Booked into a guesthouse for the night, the ghosts of childhood holidays past came flooding back when the huge chunk of leather-coated wood with a room key attached was handed over at reception. Outside the door sat a Child of Prague and a bottle of Ballygowan water, I’m not sure if it was holy or otherwise.
Even the WiFi password has never left me – 54yearsinbusiness. All lower case. And the flower shop in the town square, Guns & Roses. It’s hard to beat an away day.
Further along comes Collooney, and with it breathtaking views of the Ox mountains catching the last of the evening sun. Old Crow Medicine Show’s hillbilly Americana provides the soundtrack, just as it did during a few weeks spent driving through the Rockies once upon a time, before Derek and the Dominos strike up on the descent into Dromahair.
Rab McCullough, the great Belfast bluesman, used to play ‘Key to the Highway’ at the Empire Music Hall every Thursday night. There was a time when we wouldn’t miss it.
Once, determined to get my angsty teenage ramblings into Queen’s University’s student newspaper, The Gown, I approached Rab during a break in the set to see if I could grab a few words.
A gentle, shy soul, he graciously chatted away about his days on the scene and upcoming album. There was only one problem. Well, two. I was three sheets to the wind and, given the impromptu nature of the request, ended up having to scrawl some notes on a packet of Regal King Size that proved utterly indecipherable in the following morning’s haze.
Needless to say the interview didn’t see the light of day. It didn’t matter really - I just wanted to talk to him. Sadly he passed away in 2021, and the Empire will never feel quite the same without Rab.
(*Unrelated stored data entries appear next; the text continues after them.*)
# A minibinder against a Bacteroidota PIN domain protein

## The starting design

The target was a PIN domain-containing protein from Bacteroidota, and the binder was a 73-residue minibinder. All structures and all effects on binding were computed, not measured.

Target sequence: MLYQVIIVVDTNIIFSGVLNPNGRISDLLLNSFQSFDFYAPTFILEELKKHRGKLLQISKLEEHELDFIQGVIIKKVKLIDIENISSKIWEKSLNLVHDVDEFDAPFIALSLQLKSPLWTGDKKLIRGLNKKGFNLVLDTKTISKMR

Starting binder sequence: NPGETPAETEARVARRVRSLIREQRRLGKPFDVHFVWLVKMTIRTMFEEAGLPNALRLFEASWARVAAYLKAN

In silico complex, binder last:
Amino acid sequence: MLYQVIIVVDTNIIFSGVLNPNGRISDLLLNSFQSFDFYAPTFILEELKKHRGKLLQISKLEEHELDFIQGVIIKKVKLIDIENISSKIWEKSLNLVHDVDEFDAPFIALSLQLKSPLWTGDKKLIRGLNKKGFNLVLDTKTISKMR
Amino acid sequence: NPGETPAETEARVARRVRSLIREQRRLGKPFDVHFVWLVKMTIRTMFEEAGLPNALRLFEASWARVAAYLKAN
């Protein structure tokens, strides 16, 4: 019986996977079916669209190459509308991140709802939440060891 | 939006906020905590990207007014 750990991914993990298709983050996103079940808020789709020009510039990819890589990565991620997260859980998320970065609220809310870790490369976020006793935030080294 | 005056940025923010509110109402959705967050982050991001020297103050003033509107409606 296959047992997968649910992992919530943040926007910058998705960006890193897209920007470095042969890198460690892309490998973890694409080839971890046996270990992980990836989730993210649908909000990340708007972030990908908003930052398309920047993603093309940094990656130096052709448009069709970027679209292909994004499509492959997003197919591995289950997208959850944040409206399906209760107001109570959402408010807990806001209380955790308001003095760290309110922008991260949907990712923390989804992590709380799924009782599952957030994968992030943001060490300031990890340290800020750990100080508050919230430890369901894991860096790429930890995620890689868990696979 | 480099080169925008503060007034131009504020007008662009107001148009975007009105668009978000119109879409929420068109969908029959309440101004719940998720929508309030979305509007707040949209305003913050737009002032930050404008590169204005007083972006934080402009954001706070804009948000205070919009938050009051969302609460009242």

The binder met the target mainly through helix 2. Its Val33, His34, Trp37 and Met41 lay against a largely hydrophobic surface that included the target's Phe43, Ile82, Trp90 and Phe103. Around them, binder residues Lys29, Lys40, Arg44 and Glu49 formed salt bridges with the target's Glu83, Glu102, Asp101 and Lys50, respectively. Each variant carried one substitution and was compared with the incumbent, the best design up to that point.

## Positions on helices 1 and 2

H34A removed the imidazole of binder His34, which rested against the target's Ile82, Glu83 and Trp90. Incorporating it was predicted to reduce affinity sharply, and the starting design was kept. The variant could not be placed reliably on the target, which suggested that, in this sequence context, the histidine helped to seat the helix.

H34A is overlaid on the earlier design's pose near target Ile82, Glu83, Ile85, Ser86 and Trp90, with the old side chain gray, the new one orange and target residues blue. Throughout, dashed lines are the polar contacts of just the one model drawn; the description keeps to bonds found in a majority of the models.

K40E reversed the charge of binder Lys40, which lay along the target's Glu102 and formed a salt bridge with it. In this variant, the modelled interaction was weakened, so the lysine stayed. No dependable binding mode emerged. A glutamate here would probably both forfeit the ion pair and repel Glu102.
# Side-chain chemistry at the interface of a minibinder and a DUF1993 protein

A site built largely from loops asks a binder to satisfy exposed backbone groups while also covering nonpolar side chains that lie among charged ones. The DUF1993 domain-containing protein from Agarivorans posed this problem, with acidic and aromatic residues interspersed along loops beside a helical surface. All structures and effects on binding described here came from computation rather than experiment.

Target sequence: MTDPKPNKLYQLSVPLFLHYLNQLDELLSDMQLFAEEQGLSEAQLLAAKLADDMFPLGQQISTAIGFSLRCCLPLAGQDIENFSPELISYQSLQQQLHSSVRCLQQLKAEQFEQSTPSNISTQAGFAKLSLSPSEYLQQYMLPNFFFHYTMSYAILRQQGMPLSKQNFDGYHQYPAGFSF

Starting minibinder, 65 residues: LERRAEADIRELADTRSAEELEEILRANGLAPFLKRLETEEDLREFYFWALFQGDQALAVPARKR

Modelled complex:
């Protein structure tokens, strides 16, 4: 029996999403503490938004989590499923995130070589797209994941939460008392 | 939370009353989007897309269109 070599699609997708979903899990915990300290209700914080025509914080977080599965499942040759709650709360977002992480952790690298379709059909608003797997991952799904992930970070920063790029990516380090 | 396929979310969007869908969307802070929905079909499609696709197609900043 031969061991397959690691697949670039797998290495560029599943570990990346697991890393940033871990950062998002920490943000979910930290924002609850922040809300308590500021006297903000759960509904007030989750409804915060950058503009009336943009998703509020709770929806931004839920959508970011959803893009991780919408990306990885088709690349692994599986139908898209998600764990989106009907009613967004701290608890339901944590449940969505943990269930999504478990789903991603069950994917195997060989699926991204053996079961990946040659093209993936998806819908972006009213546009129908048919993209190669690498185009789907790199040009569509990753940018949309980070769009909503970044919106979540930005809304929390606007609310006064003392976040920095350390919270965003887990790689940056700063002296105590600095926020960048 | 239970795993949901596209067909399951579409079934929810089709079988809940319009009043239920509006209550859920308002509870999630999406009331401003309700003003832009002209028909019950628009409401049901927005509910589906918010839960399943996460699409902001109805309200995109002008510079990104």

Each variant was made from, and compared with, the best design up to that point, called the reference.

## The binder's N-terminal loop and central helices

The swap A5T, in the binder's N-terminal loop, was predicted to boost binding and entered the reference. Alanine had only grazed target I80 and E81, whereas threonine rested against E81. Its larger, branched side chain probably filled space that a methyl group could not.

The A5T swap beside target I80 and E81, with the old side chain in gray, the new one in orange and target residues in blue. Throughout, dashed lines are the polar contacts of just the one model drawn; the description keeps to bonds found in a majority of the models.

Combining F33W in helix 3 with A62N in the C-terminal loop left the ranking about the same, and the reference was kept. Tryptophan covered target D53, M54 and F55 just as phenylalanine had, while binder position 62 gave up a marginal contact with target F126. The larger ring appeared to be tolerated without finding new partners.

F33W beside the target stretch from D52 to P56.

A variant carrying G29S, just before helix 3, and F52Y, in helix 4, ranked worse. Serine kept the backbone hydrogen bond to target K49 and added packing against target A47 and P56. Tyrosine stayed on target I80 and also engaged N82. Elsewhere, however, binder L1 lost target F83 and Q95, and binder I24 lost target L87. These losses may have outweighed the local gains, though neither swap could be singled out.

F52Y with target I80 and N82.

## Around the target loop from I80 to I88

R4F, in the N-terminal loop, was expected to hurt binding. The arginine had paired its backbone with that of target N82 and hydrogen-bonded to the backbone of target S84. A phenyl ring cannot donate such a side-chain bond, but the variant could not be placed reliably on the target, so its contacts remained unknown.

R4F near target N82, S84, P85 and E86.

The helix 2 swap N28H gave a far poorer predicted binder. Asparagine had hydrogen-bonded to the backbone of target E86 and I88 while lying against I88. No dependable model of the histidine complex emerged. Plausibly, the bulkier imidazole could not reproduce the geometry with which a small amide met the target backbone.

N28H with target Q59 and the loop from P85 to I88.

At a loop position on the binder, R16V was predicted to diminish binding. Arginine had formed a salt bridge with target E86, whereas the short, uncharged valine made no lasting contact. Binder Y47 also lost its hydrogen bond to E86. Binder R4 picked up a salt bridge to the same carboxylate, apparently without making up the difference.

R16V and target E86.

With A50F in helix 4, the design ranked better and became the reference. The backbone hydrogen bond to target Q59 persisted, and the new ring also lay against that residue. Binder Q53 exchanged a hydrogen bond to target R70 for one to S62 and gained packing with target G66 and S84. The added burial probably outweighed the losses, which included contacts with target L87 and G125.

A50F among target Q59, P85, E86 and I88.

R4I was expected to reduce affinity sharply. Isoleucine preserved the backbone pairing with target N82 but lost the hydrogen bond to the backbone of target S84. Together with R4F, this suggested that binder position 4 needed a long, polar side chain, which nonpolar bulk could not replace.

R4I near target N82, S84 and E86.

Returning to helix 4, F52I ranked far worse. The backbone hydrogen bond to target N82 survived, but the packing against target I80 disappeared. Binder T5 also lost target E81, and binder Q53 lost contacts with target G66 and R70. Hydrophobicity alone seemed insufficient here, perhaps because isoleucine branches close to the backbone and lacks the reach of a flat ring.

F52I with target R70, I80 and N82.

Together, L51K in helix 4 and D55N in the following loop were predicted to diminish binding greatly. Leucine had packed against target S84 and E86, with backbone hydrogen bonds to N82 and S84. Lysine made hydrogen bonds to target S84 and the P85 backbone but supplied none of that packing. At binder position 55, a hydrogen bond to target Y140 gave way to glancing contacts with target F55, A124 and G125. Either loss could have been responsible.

Through Manorhamilton and Glenfarne, past the Rainbow Ballroom of Romance, out of Blacklion and into Belcoo, it’s The Band from here on home and memories of a magical mystery tour across America in the summer of ’96.
During his earlier days in Philadelphia my brother Aaron bought a dilapidated green Oldsmobile that was capable of ripening bananas in seconds due to a lack of air-conditioning, a foldable windscreen cover bearing the image of four scantily-clad women the only protection from the searing summer sun.
Mercifully it was replaced by a Chevy van that would have brought a cigar-chomping grin to Hannibal Smith’s face and, loaded up with a huge stack of CDs, we headed here, there and everywhere.
The Band’s steady rhythm backdropped every stretch of the journey, including a pilgrimage to Watkin’s Glen in upstate New York where an estimated 600,000 people came to see them, The Allman Brothers and The Grateful Dead in 1973.
The sound of gushing waterfalls, the narrow, winding gorge staring down at a sea of green, the spirit of adventure and a feeling of freedom like no other - it’s amazing where the road can lead when your mind is at the wheel.